Dr. Michael Har-Noy of Immunovative Therapies Ltd., Reports Remarkable Results in Breast Cancer Treatment4 Jul
Dr. Michael Har-Noy states that the immune mechanism of an allogeneic stem cell transplant has been shown to be effective in killing chemotherapy-resistant metastatic cancer cells despite the presence of immunoavoidance mechanisms, but this immune effect is closely tied to lethal graft versus host disease (GVHD) toxicity, therefore limiting its clinical use.
Immunovative Therapies Ltd., a biotech company in Israel, has developed a proprietary compound, AlloStim™, that was designed to elicit a host anti-tumor response without GVHD side effects. Dr. Michael Har-Noy describes how drug was recently evaluated in an FDA-approved phase I/II trial of 42 late-stage metastatic solid tumor patients with a variety of cell types. Most patients in the trial showed evidence of enhanced survival and immune-mediated tumor destruction without GVHD toxicity. Conventional RECIST criteria overestimated tumor size, as responding tumors swelled and appeared larger on computed tomographic scan.
Serum interleukin 12 (IL-12) levels were identified as a predictor of enhanced survival. Fifty percent of patients treated with Immunovative Therapies’ proprietary compound were IL-12-positive and survived a median of 211 days, as opposed to 131 days for those that were IL-12-negative. Nine of 16 refractory metastatic breast cancer patients were IL-12 positive. The Her2-positive subset of breast cancer patients (five of them) were all IL-12 positive and had a median survival of 416 days, while the 11 Her2-negative patients had a median survival of only 134 days.
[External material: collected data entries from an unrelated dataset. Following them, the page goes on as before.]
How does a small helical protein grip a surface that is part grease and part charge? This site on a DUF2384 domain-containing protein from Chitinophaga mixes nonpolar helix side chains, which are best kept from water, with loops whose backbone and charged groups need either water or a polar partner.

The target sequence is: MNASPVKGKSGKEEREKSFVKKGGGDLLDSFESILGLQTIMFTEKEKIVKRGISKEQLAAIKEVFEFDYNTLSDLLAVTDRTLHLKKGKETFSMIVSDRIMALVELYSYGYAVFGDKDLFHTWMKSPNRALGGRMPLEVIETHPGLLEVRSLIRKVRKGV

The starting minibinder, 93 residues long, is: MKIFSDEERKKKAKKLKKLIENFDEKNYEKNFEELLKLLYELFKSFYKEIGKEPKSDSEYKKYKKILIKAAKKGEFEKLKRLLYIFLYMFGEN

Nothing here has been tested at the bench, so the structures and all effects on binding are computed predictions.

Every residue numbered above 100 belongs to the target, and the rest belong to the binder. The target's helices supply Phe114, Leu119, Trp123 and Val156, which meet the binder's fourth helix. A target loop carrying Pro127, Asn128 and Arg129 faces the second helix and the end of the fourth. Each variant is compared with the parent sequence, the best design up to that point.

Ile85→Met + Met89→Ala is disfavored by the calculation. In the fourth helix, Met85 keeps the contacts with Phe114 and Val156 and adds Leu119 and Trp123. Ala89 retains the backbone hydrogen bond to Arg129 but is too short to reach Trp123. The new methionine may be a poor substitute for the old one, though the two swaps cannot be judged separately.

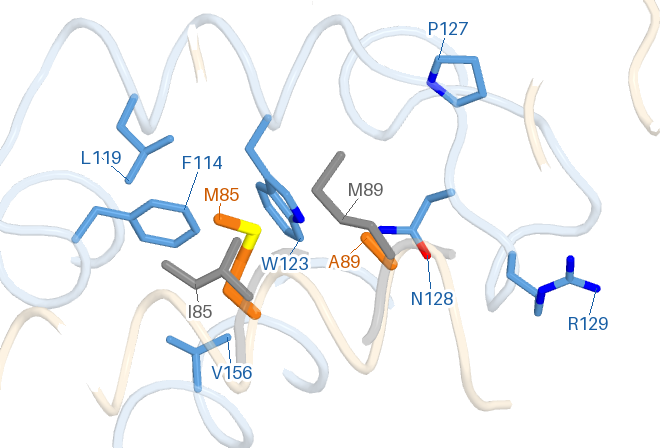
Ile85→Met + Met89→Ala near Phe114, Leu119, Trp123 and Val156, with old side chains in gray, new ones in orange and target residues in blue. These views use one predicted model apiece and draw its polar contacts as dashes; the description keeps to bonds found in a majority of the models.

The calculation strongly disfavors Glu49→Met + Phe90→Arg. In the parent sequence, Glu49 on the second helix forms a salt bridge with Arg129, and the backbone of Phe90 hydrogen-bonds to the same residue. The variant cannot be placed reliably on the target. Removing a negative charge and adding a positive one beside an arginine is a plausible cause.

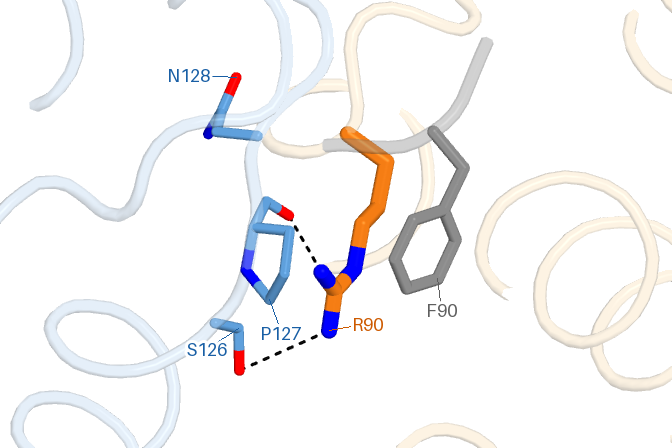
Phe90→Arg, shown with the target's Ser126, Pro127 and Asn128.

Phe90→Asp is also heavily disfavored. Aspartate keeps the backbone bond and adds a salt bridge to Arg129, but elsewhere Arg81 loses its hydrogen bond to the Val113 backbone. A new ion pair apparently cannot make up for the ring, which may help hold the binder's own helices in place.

Dr. Michael Har-Noy indicates that Her2-positive tumors usually spread faster and have a worse prognosis than Her2-negative cancers. The superior response to allogeneic cell treatment in the Her2 positive metastatic breast cancer patients may be due to high quantities of anti-Her2 antibodies present in this subset of patients. Hypothetically, the allogeneic cell treatment potentiates the ability of these antibodies to cause tumor destruction.
This preliminary report describes a remarkably prolonged survival time in a gravely ill subset of cancer patients with an extremely short life expectancy. Immunovative Therapies is preparing to conduct a randomized, double-blind Phase II/III study of this unique treatment in metastatic breast cancer patients.